The tiger grouper (Epinephelus fuscoguttatus) is a benthic marine fish which belongs to the family Serranidae or also known as the groupers.


Epinephelus fuscoguttatus is a medium-sized fish which grows up to 120 cm, but the average size mostly observed is 50 cm.[1] Its body has a stocky and robust aspect, is compressed laterally and has a sharp profile for the head. The mouth is big and has a superior position with many small teeth and canine in front. The background coloration is pale yellowish-brown with many irregular in size and shape dark brown or Grey blotches.The body is also covered with many small dark brown spots. All the fins are large and round.

The brown-marbled grouper can be easily confused with its close relative Epinephelus polyphekadion. The differences are more obvious on adults specimen. The distinctive characters of the brown-marbled grouper are: a small black saddle on the top of caudal peduncle, when observed on the side a notch above the eyes and the front head is clearly visible, its body is quite thick from the front of the dorsal fin to the bottom of the fish below the pectoral fins.[2]

Distribution and habitat[edit]

It is widely distributed throughout the tropical and subtropical waters of the Indo-Pacific, from eastern coasts of Africa to the oceanic islands of the centre of the Pacific Ocean, Red Sea included. However, it's absent from the Persian Gulf, Hawaii and French Polynesia.[1]

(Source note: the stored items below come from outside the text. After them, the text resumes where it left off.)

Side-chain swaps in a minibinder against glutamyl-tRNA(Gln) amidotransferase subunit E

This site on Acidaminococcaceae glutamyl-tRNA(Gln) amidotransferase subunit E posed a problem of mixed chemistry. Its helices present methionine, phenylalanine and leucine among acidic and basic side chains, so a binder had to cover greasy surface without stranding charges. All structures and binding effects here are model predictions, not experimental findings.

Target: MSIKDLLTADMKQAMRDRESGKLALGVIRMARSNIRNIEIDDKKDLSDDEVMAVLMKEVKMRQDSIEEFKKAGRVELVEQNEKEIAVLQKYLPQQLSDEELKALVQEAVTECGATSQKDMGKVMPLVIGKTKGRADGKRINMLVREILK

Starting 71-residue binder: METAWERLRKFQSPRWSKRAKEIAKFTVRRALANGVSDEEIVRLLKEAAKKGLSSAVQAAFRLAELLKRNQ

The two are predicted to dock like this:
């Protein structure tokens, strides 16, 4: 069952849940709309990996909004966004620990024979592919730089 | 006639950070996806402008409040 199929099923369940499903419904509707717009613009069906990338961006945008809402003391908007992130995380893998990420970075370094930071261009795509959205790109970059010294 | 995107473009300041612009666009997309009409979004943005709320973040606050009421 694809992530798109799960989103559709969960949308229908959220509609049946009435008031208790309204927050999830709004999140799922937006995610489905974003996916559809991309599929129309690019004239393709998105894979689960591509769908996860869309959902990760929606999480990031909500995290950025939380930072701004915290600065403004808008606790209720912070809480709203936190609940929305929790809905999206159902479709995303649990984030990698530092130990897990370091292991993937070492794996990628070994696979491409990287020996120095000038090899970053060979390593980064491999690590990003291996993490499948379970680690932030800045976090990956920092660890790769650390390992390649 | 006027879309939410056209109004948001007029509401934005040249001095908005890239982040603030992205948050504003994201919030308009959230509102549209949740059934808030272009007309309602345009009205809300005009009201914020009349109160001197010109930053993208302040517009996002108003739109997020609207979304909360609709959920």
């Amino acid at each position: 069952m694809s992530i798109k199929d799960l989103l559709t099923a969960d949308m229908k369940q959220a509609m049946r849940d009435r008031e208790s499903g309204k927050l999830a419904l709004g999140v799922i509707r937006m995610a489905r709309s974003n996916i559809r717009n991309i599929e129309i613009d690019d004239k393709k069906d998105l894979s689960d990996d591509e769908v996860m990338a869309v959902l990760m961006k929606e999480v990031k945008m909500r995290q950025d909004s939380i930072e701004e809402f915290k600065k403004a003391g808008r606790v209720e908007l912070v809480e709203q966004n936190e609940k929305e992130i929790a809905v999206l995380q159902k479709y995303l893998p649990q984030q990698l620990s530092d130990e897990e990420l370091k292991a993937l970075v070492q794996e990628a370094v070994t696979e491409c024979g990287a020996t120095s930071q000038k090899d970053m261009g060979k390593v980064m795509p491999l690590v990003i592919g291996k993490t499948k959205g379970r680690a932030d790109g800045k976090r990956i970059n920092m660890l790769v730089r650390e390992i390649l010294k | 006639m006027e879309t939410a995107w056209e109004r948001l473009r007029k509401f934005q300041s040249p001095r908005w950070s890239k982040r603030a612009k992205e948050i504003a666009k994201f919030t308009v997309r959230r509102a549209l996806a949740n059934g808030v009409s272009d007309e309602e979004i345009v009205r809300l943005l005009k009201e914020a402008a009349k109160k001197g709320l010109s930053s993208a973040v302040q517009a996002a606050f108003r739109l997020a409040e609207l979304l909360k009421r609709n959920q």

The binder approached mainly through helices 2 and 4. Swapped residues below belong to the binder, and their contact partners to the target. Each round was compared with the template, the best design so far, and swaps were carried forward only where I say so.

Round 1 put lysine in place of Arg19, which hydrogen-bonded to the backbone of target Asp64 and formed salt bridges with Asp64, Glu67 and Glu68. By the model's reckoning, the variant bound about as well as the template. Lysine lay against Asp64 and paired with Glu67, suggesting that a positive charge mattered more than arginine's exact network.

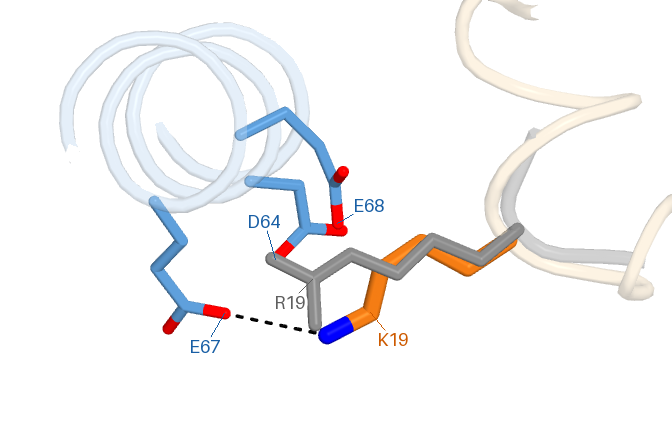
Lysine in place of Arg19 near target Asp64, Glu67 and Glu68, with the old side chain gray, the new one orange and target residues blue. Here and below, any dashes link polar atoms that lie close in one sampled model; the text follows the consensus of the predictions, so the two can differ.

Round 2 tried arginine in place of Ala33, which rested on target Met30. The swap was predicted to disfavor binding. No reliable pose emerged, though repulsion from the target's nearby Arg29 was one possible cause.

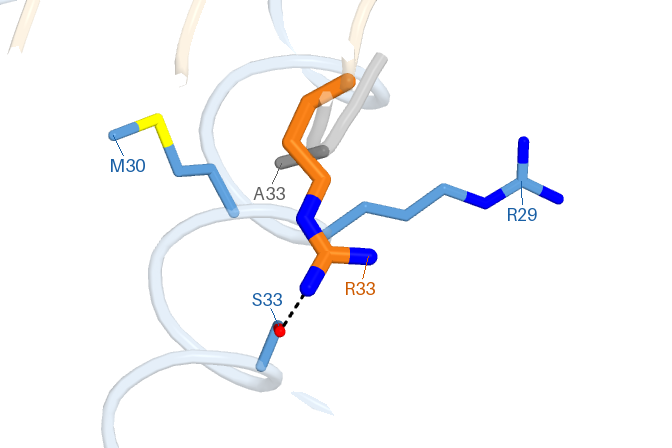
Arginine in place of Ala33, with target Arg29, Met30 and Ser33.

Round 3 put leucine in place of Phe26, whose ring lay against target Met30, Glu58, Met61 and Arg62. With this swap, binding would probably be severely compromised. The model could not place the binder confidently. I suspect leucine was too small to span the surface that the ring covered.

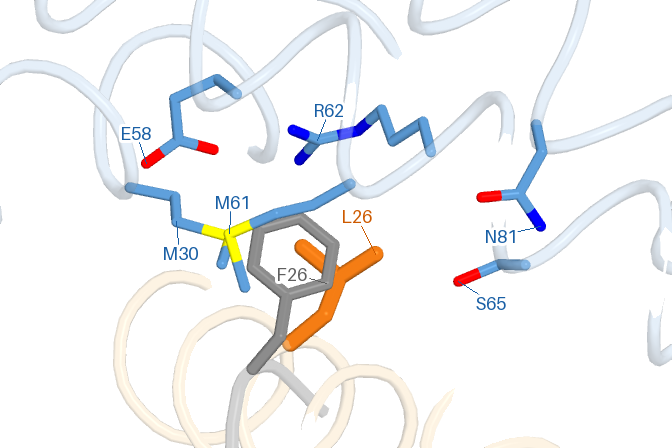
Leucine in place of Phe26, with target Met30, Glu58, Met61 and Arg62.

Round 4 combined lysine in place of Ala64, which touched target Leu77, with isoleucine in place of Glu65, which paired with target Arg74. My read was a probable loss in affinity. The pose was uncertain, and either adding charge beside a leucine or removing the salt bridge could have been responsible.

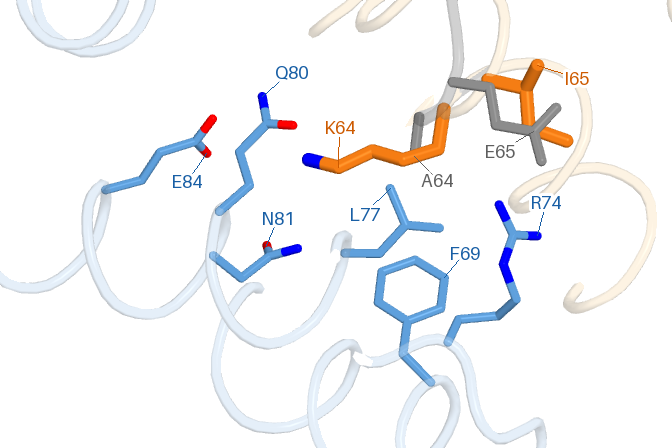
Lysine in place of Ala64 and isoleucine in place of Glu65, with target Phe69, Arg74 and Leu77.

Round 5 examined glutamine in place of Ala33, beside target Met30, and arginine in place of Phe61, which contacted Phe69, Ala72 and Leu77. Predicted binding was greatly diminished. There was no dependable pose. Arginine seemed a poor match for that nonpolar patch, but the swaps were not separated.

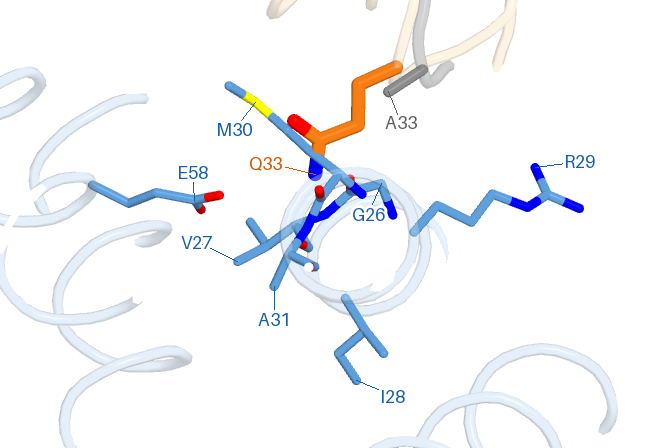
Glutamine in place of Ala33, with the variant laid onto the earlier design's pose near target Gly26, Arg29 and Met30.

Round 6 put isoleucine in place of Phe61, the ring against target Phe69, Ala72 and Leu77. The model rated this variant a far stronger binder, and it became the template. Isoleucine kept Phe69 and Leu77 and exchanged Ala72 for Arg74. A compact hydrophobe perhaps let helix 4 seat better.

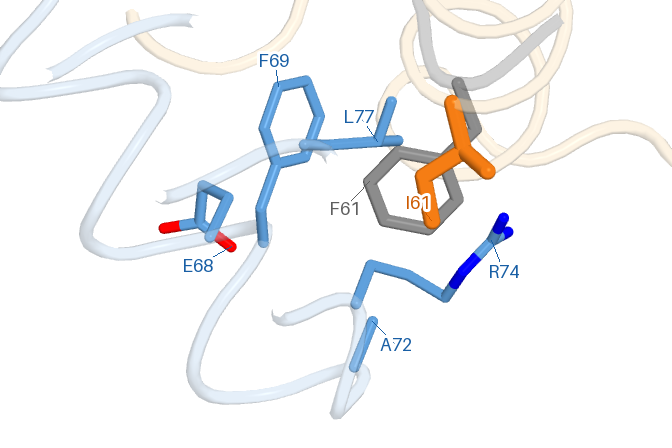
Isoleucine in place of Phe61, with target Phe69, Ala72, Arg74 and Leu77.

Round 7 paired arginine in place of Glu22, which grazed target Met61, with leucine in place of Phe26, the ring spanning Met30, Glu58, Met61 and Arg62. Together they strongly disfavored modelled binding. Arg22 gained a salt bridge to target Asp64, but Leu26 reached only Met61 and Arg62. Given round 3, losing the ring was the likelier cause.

Like many of the groupers, the brown-marbled grouper lives in rich clear waters close to coral or rocky reefs, lagoons and external slopes from the surface until 60 metres (200 ft) depth.[3]


The brown-marbled grouper is carnivorous and its diet consists mainly in fishes, crustaceans and cephalopods, it's an ambush predator.[4]


This grouper is solitary, sedentary, it defends a well defined territory, benthic and has an nocturnal which can be maximal at sunrise and/or at sunset.[5]

It has a quite long life span for a fish, it can expect to live until at least 40 years old.[6]

It is protogynous hermaphrodite, which means the female can evolved to male during its life.


The brown-marbled grouper is listed "near threatened" on the IUCN Red List of Threatened Species since 2004. Because of its size and hardiness, this species has a height commercial interest for the live food fish trade.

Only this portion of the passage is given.